-- EXERCISE DESCRIPTION --
From the entries that follow, extract each line holding the string "bonds".

-- RECORD SET --
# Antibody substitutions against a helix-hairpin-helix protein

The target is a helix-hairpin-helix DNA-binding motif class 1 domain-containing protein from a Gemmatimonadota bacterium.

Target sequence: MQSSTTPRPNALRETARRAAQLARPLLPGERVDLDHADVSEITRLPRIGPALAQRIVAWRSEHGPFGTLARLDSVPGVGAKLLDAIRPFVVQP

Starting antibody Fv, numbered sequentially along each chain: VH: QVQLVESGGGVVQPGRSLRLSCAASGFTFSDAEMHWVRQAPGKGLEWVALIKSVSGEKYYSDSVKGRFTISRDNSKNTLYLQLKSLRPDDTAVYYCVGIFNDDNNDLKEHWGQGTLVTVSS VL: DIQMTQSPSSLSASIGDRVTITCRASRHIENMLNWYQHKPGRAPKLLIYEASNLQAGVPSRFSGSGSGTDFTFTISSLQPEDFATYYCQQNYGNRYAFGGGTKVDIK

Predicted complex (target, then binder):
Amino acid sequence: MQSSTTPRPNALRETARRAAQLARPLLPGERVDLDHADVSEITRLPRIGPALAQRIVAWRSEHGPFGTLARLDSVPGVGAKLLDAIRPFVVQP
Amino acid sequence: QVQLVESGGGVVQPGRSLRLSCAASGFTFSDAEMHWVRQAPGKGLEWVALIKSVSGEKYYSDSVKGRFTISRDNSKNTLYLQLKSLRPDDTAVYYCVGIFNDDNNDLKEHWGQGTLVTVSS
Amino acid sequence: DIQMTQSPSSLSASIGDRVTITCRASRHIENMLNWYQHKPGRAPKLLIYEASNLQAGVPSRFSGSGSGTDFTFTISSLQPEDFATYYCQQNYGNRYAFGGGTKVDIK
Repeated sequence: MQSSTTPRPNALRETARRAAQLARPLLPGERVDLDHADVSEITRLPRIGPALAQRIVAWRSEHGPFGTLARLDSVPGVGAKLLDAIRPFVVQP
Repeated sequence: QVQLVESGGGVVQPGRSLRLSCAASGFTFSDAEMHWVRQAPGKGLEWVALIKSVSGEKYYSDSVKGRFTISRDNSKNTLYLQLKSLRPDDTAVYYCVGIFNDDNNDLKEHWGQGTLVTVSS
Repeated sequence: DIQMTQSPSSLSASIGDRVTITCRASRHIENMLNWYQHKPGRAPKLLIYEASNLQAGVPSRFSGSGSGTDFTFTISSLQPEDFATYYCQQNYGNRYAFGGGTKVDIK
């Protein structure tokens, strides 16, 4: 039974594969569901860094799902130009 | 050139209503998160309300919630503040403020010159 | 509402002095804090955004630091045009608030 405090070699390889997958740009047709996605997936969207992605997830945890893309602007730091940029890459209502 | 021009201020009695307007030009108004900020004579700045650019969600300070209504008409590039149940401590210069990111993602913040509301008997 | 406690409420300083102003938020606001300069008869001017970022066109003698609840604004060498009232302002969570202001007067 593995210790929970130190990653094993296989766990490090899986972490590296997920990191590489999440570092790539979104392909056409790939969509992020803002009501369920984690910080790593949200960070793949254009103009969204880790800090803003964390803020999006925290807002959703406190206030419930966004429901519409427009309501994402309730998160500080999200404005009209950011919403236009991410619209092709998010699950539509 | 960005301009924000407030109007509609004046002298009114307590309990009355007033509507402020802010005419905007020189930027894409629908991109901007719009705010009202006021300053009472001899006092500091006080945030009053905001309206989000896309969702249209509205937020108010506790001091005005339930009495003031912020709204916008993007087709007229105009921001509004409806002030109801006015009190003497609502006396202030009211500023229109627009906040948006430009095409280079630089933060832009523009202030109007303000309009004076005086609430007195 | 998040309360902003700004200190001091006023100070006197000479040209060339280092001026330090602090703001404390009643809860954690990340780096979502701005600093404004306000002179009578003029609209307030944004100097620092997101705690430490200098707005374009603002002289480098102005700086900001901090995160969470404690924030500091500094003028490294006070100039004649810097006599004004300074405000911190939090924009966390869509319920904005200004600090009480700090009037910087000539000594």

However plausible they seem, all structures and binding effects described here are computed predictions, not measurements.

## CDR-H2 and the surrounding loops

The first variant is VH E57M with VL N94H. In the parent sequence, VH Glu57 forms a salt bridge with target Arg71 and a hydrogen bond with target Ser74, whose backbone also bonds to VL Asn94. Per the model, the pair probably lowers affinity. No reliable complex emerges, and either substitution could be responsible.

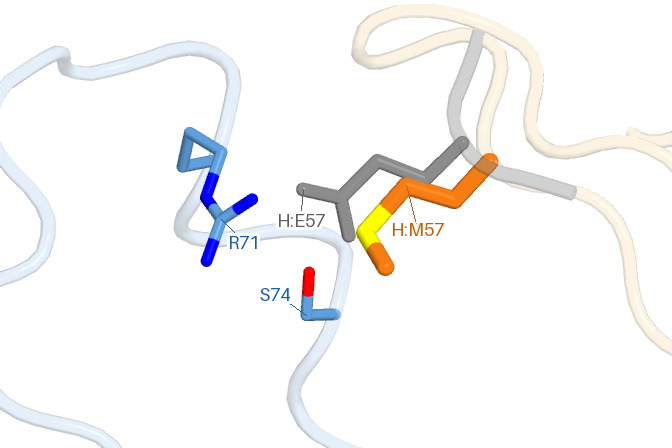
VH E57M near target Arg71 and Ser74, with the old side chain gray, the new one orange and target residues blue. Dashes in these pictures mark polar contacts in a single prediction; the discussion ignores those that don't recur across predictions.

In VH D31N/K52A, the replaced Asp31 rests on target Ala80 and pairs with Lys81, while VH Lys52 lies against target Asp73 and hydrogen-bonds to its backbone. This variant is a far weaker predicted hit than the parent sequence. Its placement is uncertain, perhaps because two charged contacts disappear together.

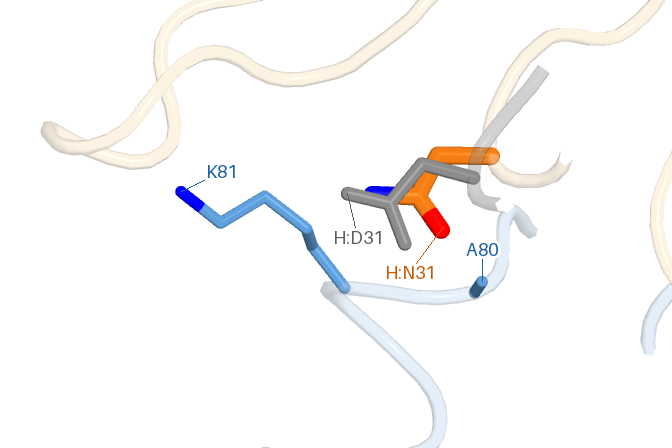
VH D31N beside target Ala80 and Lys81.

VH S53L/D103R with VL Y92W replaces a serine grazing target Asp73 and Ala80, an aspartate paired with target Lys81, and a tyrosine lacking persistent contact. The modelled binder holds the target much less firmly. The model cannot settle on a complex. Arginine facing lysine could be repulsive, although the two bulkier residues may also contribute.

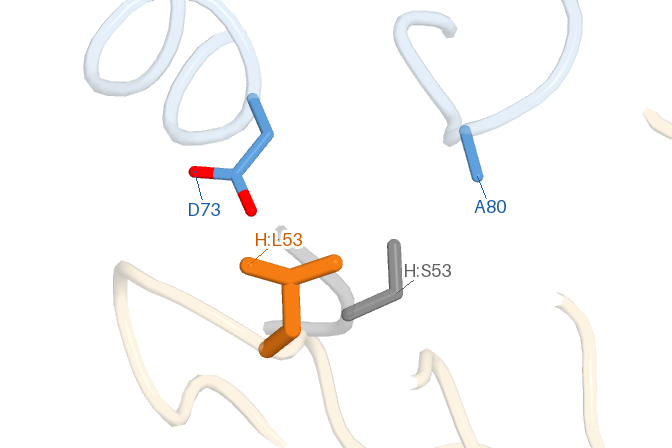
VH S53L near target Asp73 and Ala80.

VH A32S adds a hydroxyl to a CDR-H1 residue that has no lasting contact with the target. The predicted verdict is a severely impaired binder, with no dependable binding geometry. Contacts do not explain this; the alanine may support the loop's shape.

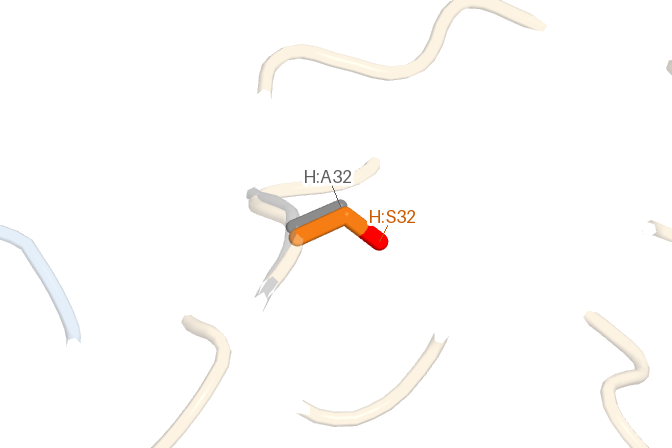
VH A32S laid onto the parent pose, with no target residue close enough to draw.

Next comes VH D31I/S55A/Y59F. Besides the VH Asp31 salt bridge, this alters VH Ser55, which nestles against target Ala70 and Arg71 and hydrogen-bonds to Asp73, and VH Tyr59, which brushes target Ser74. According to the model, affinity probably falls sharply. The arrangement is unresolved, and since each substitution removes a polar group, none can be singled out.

-- WRITTEN RESPONSE --
The first variant is VH E57M with VL N94H. In the parent sequence, VH Glu57 forms a salt bridge with target Arg71 and a hydrogen bond with target Ser74, whose backbone also bonds to VL Asn94. Per the model, the pair probably lowers affinity. No reliable complex emerges, and either substitution could be responsible.
In VH D31N/K52A, the replaced Asp31 rests on target Ala80 and pairs with Lys81, while VH Lys52 lies against target Asp73 and hydrogen-bonds to its backbone. This variant is a far weaker predicted hit than the parent sequence. Its placement is uncertain, perhaps because two charged contacts disappear together.
Next comes VH D31I/S55A/Y59F. Besides the VH Asp31 salt bridge, this alters VH Ser55, which nestles against target Ala70 and Arg71 and hydrogen-bonds to Asp73, and VH Tyr59, which brushes target Ser74. According to the model, affinity probably falls sharply. The arrangement is unresolved, and since each substitution removes a polar group, none can be singled out.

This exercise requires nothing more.